Abstract: Aflatoxin B1 (AFB1) is a mycotoxin of particular concern due to its potent hepatotoxic, carcinogenic, and immunosuppressive properties, posing significant risks to human and animal health. In livestock species, exposure to AFB1-contaminated feed may induce several harmful effects, thus representing a major economic and health concern. Cytochrome P450 superfamily is responsible for most of the phase I reactions of endogenous and exogenous compounds, that mainly take place in the liver. These reactions could result in the biotransformation or the bioactivation of xenobiotics. CYP-mediated biotransformation results in less toxic metabolites than the parental compound, whereas in the case of bioactivation, the products are more toxic than the original compound. The main CYPs involved in the metabolism of AFB1 in humans are CYP1A2 and CYP3A4. Despite the susceptibility of bovine to AFB1 hepatotoxicity, little is known about AFB1-liver metabolism in cattle. Which CYPs are involved in the metabolism of AFB1 in bovine, which induce bioactivation and which induce biotransformation of AFB1, which is the mechanism involved? All of these questions are yet to be answered. We used bovine cell line BFH12 in our study.
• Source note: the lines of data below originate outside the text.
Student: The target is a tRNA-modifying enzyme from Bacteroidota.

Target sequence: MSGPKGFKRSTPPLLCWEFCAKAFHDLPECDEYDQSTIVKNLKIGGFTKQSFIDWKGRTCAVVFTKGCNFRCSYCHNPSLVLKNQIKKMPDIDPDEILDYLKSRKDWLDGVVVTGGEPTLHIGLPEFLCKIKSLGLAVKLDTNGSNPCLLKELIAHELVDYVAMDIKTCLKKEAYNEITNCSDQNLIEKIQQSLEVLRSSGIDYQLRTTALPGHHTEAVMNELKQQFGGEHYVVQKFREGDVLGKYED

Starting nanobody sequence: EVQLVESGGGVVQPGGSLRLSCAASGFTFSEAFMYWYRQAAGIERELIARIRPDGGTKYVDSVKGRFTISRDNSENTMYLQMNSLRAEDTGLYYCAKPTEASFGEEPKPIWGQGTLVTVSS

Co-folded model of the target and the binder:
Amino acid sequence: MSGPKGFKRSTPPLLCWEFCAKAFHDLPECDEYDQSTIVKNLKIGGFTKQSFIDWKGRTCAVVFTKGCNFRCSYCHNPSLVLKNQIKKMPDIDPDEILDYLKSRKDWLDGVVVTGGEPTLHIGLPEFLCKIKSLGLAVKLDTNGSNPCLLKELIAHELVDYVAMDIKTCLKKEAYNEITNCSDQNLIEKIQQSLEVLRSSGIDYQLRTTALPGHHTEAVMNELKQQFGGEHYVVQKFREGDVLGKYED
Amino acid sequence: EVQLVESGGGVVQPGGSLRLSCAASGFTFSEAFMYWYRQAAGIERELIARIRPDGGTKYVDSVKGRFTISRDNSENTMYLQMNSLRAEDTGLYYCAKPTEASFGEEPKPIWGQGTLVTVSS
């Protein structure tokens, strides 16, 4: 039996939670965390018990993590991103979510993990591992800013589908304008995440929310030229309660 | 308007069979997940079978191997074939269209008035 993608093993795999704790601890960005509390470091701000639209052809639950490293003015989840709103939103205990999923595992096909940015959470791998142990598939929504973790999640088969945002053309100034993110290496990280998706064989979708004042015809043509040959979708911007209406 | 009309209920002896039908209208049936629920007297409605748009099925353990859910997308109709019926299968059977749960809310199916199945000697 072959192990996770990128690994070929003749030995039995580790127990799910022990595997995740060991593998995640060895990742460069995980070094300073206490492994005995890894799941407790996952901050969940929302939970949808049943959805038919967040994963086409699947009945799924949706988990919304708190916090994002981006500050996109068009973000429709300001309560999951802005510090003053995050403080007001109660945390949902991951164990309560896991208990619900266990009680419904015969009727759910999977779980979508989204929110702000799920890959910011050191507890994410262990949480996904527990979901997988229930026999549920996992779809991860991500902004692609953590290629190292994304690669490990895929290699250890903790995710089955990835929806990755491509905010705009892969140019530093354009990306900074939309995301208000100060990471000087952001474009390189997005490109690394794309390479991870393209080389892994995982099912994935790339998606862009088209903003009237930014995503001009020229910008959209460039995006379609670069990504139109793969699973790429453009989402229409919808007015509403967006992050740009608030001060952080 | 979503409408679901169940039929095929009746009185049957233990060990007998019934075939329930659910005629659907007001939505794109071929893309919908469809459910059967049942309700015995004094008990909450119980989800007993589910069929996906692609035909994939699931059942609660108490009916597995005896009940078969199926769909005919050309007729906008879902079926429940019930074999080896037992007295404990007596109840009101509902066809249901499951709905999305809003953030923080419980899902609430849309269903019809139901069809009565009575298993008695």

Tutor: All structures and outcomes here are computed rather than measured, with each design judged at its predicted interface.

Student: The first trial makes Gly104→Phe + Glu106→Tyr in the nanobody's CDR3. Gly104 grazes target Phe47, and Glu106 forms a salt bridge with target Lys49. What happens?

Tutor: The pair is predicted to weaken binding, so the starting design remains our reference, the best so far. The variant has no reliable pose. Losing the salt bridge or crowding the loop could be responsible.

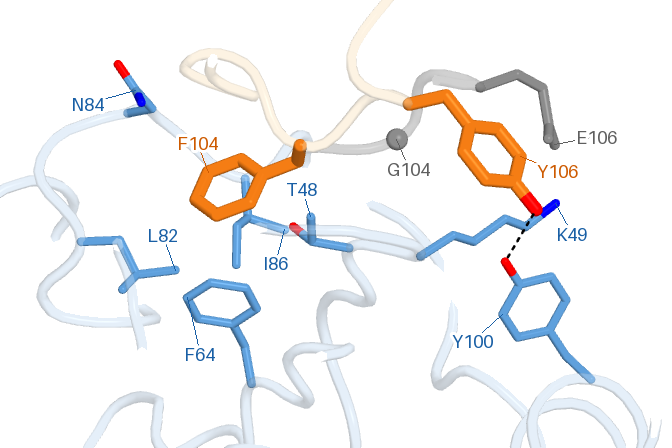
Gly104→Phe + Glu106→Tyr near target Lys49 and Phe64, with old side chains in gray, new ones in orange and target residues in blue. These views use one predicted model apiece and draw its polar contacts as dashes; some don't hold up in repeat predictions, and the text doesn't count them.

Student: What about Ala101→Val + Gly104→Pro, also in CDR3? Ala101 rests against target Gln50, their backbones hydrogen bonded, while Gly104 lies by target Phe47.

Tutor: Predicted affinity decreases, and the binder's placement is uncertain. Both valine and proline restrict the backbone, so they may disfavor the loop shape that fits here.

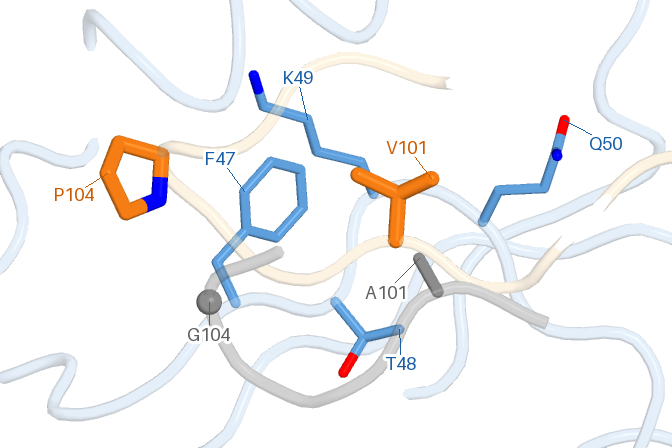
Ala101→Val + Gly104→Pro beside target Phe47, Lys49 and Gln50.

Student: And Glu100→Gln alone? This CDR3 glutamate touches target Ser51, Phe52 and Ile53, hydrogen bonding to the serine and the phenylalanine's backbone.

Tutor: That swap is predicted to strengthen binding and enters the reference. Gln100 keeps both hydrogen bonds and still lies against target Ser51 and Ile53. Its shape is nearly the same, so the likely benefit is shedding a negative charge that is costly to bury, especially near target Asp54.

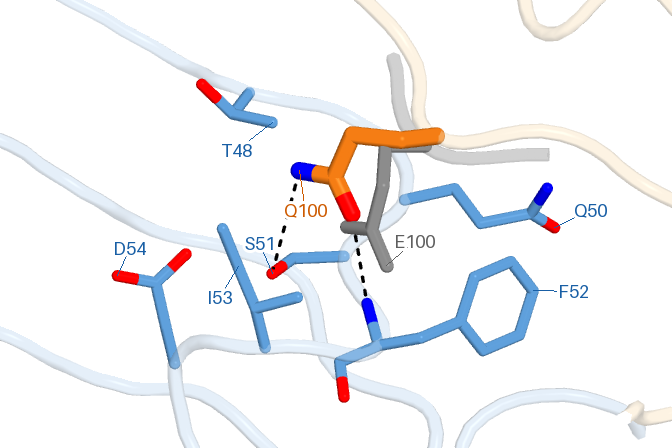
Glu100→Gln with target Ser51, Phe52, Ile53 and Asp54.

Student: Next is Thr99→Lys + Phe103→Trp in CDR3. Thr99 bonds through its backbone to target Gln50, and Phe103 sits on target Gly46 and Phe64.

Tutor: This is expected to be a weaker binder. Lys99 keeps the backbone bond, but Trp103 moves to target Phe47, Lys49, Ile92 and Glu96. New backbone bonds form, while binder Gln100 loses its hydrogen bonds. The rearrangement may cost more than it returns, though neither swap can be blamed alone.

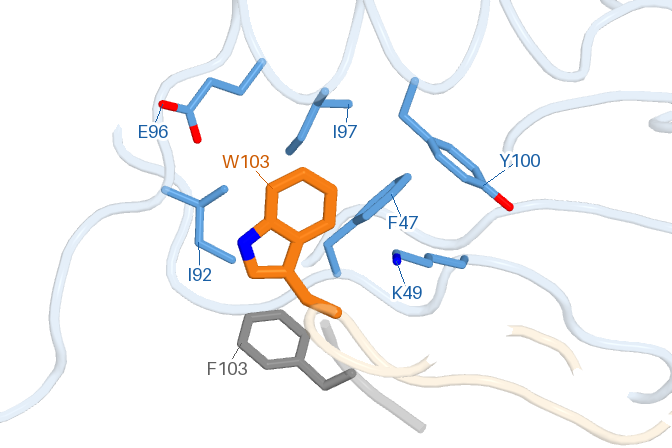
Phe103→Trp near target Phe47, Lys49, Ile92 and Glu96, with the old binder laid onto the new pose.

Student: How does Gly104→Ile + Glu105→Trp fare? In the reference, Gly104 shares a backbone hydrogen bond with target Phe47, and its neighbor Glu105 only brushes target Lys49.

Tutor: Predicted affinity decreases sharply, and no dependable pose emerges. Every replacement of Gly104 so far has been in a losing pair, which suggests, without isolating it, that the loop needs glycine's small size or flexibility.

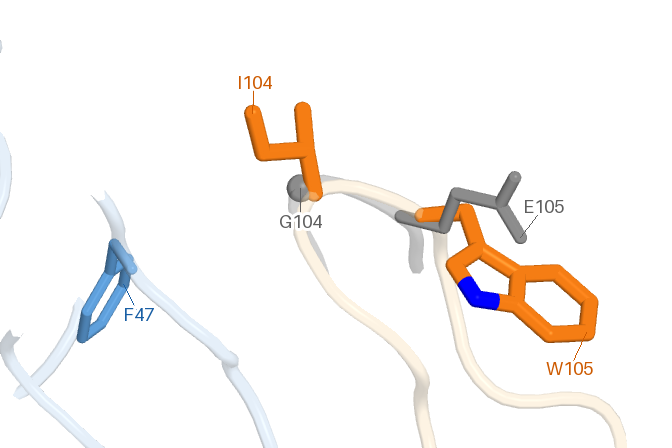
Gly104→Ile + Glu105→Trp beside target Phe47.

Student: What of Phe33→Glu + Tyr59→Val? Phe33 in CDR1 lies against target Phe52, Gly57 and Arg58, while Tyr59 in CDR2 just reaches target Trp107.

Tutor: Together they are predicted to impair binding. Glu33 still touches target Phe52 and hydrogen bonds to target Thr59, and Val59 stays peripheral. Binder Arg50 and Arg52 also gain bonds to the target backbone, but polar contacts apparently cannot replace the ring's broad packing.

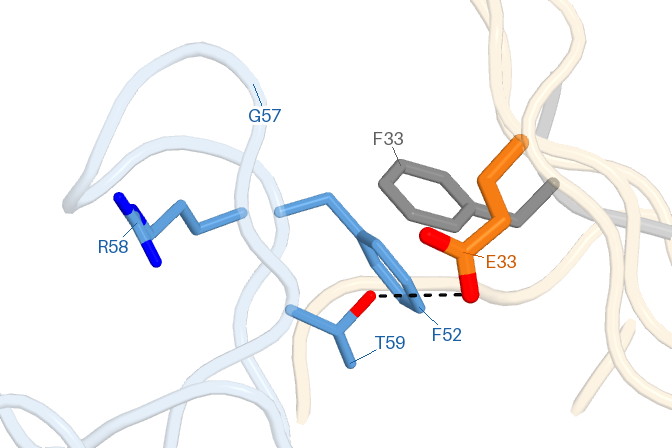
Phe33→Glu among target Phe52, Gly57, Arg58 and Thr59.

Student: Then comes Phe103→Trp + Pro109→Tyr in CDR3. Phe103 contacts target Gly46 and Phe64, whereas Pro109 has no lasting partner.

CYP1A2 is present in this cell line, but unlike humans, this CYP is not significantly expressed in bovine. This was the reason; we choose to work on CYP1A1. The CYP1A1 is a member of the cytochrome P450 enzyme superfamily, which plays a crucial role in the oxidative metabolism of various xenobiotic compounds e.g. aflatoxins in bovine species. To better understand the role of CYP1A1 in AFB1 metabolism in bovine liver, in this study, we performed the CRISPR/Cas-9 mediated knockout (KO) of CYP1A1 in BFH12 cells. We used CRISPR/Cas-9 technique to evaluate the role of CYP1A1 in AFB1 metabolism.